It appear to be Fuchsian with determinant in lamda squared.
I usually similfy these by hand:
u'=(z-1/Lamda)/(z/Lamda+1)=z/(z/Lamda+1)-(1/Lamda)/(z/Lamda+1)
I think that's what you want.
These are called Möbius transforms and
are associated with the Poincare
nonEuclidean plane.
Fuchsian groups are a big well studied area.
A tip is to multiply by (z/z) and (-1/Lamda)/(-1/Lamda)
to get a form where it is:
u'=(a*z+b)/(c*z+b)
By bilinear they mean that the 2by2:
M={{a,b},{c,d}}
multiplies when the the functions are taken like f(g(z)).

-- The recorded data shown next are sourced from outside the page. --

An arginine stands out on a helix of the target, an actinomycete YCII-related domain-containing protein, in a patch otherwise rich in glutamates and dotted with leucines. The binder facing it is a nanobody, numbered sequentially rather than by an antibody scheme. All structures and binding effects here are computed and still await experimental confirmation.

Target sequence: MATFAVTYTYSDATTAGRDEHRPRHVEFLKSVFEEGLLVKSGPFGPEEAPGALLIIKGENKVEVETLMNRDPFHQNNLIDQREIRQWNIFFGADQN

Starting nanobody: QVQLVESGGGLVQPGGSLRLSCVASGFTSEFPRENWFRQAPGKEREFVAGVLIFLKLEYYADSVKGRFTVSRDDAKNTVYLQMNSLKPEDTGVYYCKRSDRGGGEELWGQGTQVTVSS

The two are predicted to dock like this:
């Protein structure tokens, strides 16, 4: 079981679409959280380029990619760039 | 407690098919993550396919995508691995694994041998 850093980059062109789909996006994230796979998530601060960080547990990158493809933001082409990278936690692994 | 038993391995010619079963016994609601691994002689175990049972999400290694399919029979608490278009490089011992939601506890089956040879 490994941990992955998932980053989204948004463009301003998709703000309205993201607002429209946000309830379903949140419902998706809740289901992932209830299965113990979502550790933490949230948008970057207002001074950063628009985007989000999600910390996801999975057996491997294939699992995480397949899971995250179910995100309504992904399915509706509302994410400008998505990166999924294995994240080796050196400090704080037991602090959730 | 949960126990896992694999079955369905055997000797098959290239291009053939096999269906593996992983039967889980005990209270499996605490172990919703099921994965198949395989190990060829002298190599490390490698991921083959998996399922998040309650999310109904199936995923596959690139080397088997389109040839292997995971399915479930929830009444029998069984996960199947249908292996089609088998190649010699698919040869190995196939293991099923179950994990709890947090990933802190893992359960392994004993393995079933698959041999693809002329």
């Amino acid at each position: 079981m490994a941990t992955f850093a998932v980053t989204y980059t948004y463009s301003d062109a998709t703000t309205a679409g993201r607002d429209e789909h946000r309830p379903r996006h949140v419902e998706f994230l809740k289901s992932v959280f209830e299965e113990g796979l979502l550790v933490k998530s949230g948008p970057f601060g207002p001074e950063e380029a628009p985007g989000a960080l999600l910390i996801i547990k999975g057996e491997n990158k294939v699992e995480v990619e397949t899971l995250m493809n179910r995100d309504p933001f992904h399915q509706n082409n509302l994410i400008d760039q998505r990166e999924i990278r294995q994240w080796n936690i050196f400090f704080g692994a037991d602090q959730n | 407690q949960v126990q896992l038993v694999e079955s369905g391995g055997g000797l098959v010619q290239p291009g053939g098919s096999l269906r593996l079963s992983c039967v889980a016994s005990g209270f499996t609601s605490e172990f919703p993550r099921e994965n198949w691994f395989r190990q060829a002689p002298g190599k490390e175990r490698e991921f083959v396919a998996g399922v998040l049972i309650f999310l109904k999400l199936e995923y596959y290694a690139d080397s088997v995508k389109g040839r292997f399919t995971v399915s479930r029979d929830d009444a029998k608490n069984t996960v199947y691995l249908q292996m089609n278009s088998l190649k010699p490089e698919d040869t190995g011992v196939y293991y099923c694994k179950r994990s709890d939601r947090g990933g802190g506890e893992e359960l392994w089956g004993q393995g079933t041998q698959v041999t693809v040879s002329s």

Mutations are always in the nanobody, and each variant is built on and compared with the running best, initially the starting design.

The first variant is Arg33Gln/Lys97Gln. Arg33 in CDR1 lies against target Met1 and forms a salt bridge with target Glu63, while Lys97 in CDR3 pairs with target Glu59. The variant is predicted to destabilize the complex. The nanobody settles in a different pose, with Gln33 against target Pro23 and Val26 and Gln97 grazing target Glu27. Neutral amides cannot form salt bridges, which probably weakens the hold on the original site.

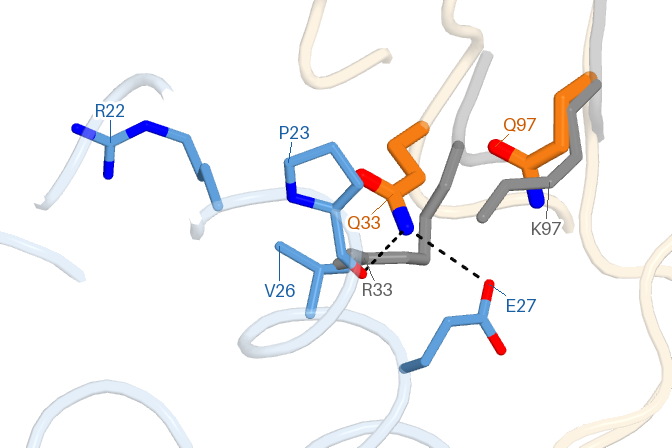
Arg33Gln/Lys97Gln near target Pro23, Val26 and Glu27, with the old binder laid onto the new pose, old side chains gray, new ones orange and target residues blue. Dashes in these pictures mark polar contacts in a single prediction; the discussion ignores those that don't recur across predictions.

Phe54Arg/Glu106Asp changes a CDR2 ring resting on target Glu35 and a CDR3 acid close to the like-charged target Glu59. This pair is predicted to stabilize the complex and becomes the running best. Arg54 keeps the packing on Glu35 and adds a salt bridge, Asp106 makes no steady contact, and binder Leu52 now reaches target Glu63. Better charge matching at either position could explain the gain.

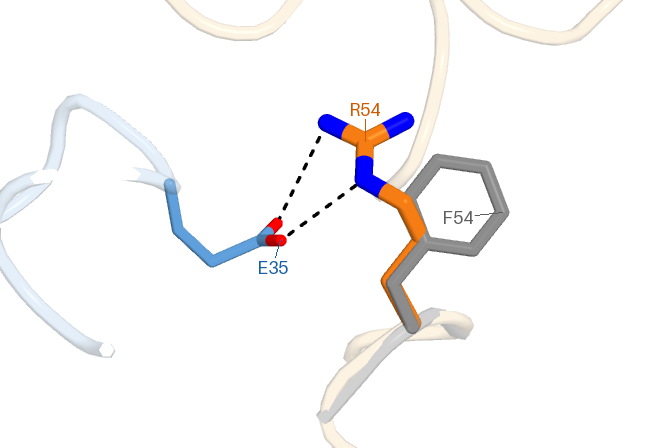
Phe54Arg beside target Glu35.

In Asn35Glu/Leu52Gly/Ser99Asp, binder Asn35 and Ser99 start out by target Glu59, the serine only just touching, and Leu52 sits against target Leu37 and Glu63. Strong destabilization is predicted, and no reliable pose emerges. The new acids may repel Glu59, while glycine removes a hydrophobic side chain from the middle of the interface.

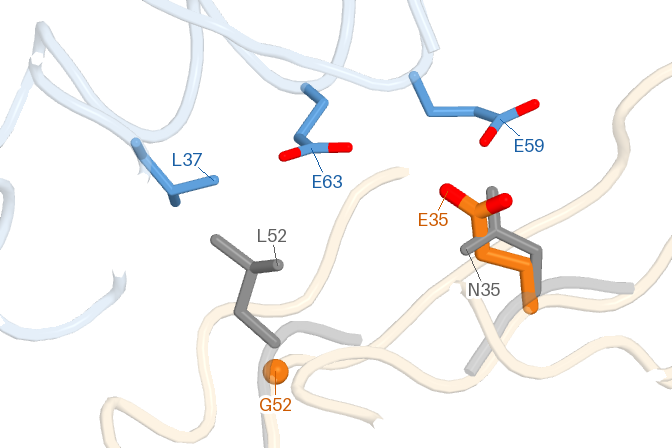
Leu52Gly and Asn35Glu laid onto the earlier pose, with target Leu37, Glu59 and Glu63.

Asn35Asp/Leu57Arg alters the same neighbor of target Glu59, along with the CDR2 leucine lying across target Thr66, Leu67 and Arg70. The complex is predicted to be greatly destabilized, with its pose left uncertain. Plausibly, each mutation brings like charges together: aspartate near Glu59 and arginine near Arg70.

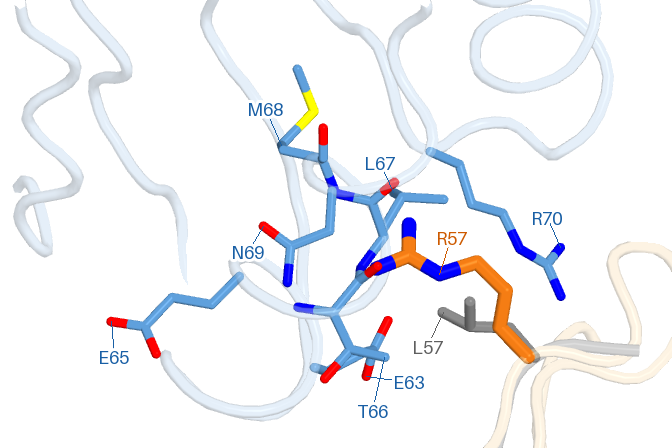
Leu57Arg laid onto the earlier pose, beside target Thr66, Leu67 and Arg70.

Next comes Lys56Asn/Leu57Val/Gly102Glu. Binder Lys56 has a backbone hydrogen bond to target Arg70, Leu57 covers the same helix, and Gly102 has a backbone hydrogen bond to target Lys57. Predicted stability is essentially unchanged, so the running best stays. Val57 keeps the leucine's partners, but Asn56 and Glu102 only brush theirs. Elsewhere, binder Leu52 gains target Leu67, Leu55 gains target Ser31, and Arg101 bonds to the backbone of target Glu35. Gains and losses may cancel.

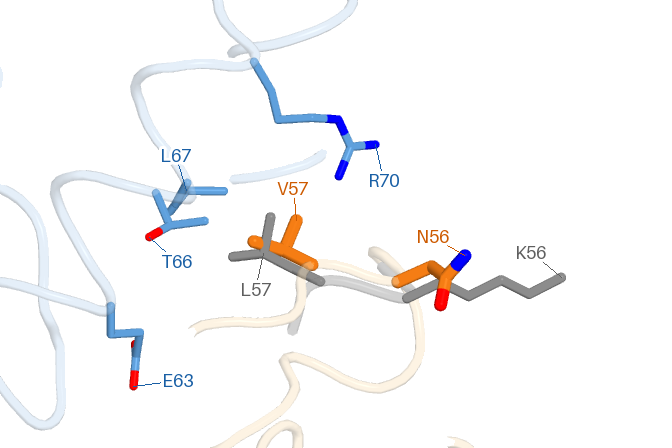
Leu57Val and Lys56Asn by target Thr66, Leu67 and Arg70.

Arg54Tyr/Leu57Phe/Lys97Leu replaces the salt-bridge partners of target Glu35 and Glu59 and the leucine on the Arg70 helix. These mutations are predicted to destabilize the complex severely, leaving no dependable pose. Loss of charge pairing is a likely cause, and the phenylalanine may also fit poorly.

These matrices are also associated as well with Klein groups and 
Teichmuller space
in Mathematics. 
Chris Williams wrote:

>Hi everyone,
>
>I have an warped FIR filter with order around 1400 - however to unwarp 
>this filter configuration for use on my data I need to apply the 
>bilinear transform:
>
>u' ->  (z^-1 - lambda)/(1-lambda*z^-1)
>
>So essentially each unit delay becomes an all-pass element.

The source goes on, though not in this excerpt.